### TASK GOAL:
Write out, word for word, every line in the data below from the one containing "F77W with target I109, N111, F118 and N123." to the one containing "Good or bad for binding, as", both of them included.

### RECORD EXCERPTS:
■ ■ ■

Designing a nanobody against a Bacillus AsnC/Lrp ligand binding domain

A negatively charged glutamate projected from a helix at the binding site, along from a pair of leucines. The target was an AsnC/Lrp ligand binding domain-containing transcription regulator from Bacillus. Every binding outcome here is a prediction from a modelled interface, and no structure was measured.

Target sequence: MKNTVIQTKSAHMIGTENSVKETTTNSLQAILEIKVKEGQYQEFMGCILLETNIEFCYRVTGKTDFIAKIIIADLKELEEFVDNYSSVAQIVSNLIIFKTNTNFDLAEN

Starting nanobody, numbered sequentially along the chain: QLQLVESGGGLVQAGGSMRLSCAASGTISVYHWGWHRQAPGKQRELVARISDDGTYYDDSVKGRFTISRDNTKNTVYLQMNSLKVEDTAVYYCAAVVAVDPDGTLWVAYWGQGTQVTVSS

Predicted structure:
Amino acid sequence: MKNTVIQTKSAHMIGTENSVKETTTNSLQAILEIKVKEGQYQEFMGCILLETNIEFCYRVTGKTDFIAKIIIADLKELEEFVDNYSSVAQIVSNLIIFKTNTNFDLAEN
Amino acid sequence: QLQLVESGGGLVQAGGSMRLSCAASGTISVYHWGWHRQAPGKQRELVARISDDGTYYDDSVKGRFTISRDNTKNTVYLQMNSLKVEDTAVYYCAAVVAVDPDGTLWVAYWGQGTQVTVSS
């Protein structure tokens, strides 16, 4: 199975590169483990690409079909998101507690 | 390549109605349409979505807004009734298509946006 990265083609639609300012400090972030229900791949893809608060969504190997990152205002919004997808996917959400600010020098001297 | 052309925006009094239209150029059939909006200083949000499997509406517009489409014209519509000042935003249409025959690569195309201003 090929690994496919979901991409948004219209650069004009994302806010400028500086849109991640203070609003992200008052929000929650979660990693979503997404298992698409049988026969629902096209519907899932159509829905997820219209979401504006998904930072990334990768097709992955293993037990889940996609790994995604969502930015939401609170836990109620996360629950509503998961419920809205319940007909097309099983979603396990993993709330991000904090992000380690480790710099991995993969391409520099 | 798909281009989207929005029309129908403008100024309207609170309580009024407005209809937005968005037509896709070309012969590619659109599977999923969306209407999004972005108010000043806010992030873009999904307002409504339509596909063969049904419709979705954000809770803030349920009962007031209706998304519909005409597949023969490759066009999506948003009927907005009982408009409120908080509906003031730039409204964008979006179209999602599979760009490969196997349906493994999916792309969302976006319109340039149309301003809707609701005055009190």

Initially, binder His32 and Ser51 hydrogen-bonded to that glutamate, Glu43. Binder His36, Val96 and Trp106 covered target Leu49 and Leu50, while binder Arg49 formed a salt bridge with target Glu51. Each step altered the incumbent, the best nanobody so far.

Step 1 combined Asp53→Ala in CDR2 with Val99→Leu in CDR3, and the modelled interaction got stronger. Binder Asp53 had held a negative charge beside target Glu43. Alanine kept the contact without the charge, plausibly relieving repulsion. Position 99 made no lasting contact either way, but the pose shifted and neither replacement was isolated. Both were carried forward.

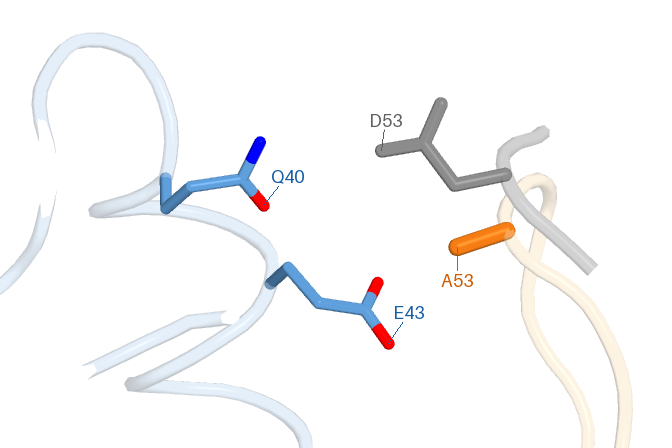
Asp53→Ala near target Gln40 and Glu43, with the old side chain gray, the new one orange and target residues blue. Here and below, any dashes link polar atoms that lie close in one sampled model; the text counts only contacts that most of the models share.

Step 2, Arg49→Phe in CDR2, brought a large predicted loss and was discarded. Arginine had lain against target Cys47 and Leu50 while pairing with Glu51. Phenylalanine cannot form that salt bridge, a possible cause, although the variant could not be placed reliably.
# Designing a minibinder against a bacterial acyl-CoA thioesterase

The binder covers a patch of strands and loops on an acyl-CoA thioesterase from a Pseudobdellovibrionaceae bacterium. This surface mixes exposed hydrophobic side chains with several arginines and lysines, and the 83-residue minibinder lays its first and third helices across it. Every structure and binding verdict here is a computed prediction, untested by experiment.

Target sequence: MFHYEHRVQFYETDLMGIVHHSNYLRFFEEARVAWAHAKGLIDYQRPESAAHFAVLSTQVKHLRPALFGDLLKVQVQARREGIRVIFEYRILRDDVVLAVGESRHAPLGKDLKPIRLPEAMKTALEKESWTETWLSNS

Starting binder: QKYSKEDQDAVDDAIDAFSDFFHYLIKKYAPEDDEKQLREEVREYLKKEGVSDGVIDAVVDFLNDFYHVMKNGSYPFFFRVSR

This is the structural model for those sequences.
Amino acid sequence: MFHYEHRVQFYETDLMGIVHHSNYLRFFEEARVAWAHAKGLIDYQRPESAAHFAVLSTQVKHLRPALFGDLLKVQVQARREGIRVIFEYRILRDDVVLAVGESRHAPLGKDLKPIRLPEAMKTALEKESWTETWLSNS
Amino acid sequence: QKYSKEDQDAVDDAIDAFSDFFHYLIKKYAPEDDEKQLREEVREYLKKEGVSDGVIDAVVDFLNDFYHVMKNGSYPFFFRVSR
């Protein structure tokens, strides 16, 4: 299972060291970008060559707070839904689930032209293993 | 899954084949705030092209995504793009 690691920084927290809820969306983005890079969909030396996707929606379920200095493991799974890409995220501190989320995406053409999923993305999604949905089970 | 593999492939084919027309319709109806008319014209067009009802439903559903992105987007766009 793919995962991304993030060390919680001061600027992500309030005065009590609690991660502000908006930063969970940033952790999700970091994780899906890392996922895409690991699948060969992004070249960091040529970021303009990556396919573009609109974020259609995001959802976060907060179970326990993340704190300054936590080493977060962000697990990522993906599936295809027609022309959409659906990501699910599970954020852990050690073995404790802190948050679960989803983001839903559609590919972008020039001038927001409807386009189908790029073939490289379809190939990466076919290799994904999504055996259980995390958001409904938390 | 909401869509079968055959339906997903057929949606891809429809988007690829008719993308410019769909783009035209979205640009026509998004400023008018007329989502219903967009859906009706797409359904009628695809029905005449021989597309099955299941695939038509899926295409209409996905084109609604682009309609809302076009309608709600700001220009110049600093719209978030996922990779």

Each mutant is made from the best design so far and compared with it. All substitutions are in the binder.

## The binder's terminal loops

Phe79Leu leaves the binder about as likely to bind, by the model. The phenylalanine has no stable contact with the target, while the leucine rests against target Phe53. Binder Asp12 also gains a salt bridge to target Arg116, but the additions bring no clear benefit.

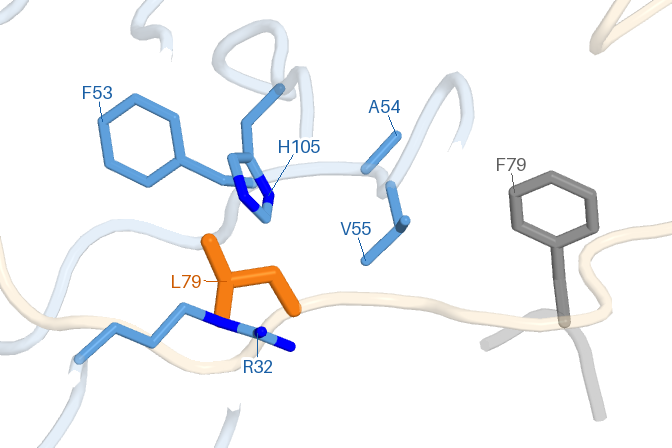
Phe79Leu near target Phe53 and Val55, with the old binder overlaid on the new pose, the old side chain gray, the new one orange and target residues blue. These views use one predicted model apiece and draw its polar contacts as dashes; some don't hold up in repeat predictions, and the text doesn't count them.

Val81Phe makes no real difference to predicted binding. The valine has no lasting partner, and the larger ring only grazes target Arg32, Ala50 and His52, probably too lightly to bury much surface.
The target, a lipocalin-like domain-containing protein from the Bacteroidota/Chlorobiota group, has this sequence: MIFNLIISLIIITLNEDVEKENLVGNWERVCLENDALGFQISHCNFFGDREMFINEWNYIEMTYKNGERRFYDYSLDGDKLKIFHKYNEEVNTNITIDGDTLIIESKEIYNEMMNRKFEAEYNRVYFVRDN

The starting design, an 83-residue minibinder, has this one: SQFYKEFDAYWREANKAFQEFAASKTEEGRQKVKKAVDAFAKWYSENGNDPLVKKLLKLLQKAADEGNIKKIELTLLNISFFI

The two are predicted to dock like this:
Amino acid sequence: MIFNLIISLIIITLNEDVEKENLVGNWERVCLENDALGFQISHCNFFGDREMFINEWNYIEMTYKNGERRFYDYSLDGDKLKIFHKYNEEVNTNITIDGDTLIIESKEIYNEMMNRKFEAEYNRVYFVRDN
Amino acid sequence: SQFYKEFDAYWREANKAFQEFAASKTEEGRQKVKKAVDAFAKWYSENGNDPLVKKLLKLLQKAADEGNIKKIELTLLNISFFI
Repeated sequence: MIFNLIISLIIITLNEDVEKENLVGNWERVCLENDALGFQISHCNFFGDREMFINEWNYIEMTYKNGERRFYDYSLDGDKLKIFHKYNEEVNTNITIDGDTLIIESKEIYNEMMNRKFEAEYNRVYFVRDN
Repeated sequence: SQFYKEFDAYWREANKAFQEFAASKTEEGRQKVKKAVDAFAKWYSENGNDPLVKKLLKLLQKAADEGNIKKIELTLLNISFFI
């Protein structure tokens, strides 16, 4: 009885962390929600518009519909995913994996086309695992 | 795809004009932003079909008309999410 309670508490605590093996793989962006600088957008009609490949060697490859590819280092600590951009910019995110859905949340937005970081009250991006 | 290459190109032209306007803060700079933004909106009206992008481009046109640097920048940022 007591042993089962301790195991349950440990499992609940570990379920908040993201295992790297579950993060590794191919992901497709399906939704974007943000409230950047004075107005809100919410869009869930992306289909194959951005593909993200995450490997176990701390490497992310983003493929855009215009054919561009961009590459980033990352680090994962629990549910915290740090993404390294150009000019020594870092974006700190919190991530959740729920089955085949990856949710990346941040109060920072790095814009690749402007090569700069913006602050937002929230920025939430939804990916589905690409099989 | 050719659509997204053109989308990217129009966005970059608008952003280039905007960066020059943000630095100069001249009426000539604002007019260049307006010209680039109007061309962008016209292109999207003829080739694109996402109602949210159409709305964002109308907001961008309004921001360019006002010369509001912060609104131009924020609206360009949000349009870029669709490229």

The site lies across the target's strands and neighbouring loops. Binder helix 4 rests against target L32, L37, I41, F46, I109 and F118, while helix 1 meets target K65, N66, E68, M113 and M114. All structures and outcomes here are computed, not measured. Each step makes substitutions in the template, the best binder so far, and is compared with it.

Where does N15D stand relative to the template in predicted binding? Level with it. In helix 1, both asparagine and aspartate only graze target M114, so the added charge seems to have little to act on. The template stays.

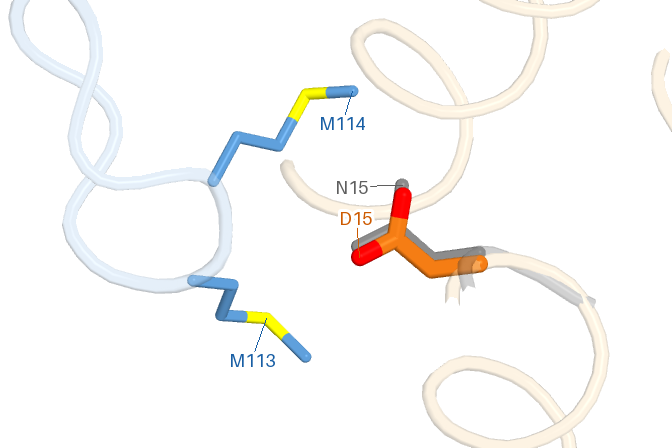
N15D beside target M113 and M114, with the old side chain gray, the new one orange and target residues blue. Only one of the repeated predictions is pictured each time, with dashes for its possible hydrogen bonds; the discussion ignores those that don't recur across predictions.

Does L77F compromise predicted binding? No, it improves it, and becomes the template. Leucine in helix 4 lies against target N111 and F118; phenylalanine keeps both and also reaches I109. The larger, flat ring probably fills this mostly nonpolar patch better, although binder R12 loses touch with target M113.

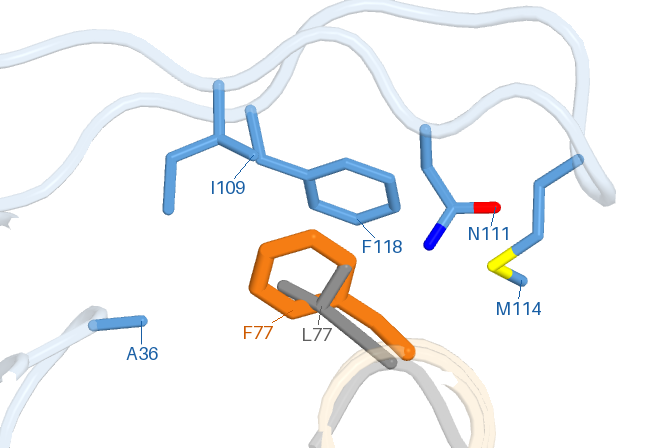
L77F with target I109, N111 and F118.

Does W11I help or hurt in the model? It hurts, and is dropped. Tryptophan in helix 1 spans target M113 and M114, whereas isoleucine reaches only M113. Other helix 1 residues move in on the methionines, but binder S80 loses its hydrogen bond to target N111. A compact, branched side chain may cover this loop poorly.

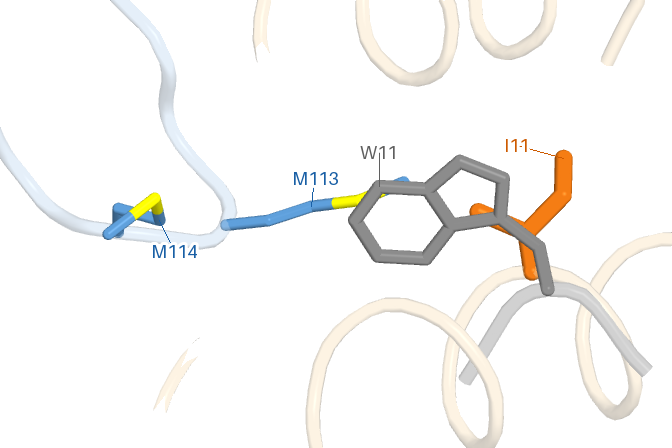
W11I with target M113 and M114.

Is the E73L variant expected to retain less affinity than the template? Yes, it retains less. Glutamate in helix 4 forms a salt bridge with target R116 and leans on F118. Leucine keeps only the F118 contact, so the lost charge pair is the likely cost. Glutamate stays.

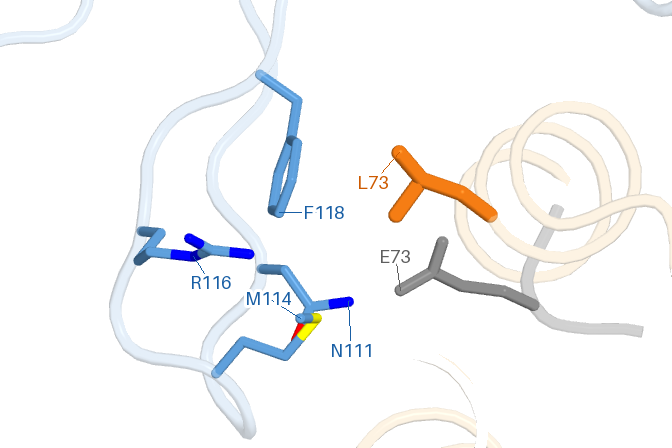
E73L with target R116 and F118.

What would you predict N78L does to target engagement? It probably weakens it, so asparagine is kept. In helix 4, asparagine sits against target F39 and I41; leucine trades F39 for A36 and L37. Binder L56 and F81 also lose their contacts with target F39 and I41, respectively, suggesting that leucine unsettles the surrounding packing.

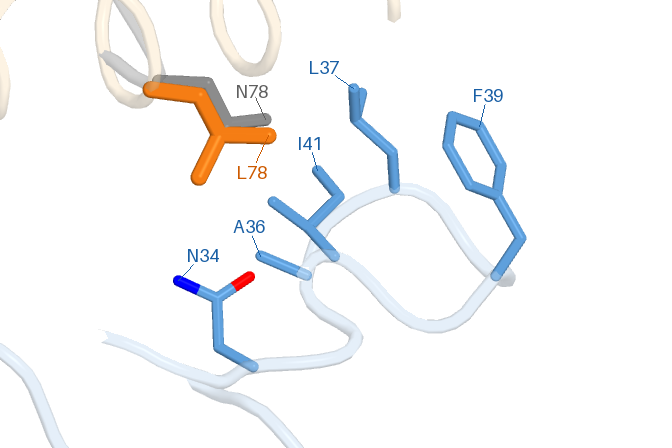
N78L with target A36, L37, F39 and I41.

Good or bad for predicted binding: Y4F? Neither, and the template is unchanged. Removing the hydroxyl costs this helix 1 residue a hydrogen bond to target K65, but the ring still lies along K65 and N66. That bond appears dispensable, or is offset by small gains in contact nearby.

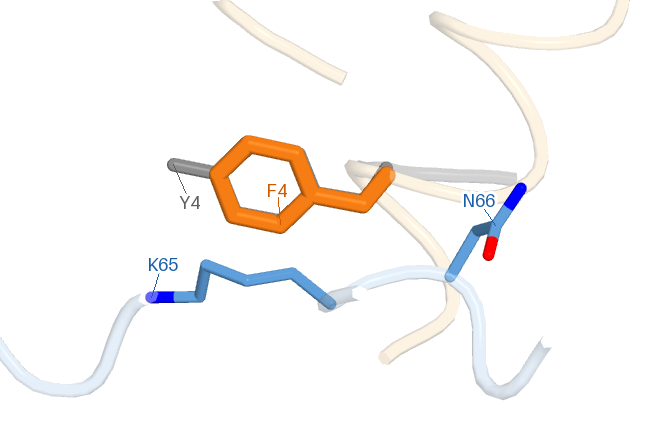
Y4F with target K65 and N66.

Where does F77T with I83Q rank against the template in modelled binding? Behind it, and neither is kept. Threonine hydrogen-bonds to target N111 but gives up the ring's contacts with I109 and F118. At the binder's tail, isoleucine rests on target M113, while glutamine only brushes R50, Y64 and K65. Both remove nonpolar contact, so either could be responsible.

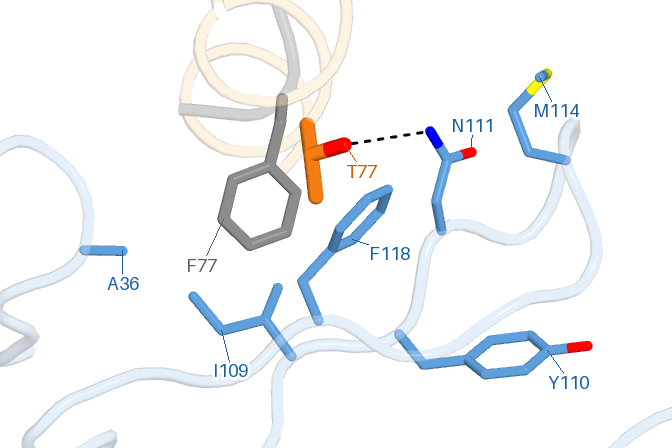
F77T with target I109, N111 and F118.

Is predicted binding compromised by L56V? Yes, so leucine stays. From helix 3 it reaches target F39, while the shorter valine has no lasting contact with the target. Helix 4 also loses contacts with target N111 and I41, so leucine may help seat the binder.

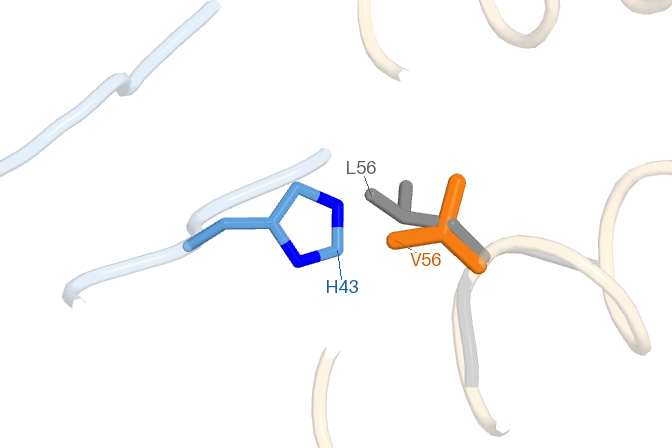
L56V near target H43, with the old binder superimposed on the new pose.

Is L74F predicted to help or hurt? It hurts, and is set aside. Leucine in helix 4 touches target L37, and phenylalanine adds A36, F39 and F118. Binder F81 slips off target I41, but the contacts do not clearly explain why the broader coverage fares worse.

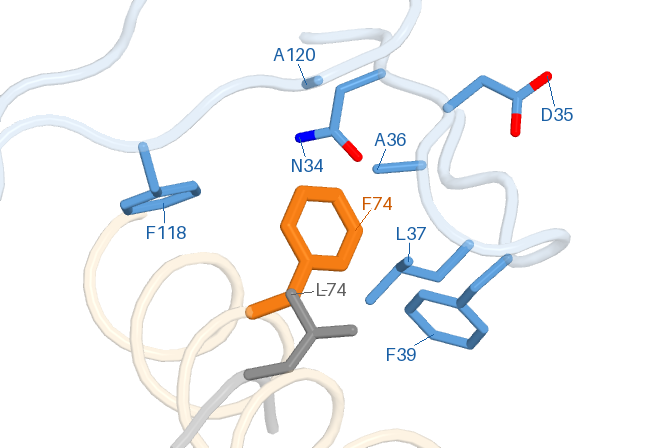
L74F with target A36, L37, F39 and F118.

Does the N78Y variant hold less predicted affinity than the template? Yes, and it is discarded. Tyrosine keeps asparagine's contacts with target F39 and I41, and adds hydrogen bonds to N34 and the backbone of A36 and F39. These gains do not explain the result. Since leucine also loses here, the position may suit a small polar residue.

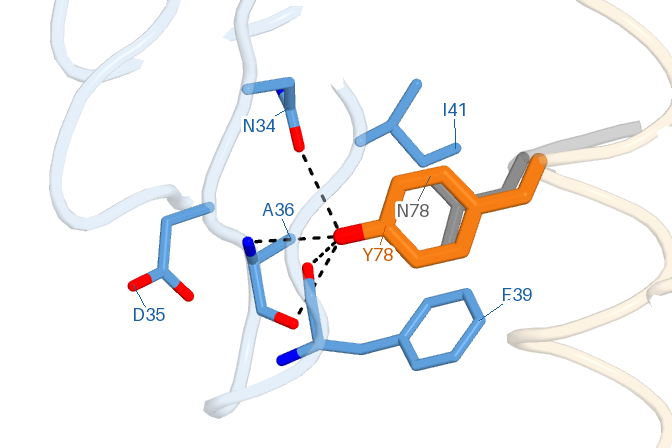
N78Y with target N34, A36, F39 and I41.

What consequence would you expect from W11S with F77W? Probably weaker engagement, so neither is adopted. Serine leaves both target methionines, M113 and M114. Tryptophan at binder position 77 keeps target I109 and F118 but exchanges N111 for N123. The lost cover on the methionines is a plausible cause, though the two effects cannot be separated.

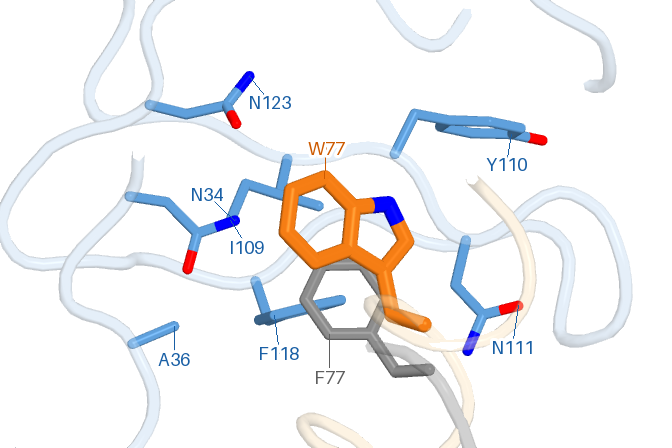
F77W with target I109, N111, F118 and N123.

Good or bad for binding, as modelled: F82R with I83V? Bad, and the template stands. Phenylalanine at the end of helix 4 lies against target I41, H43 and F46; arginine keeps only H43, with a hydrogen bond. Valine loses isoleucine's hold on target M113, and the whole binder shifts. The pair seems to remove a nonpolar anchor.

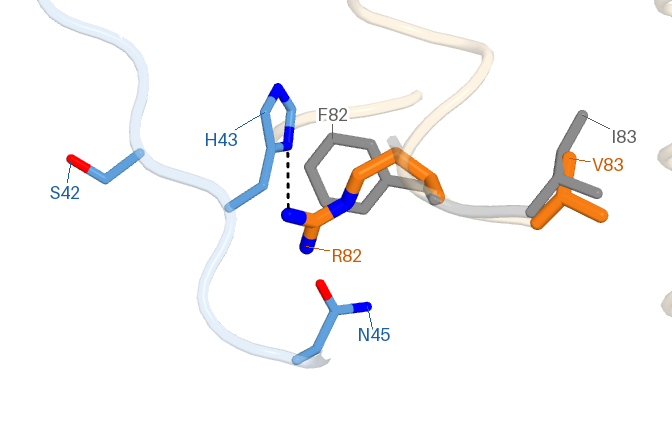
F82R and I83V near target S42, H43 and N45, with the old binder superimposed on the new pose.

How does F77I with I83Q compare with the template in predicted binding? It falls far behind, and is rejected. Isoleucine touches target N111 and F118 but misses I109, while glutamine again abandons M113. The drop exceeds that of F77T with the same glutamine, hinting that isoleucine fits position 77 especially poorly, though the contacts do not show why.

■ ■ ■

### YOUR RESPONSE:
F77W with target I109, N111, F118 and N123.

Good or bad for binding, as modelled: F82R with I83V? Bad, and the template stands. Phenylalanine at the end of helix 4 lies against target I41, H43 and F46; arginine keeps only H43, with a hydrogen bond. Valine loses isoleucine's hold on target M113, and the whole binder shifts. The pair seems to remove a nonpolar anchor.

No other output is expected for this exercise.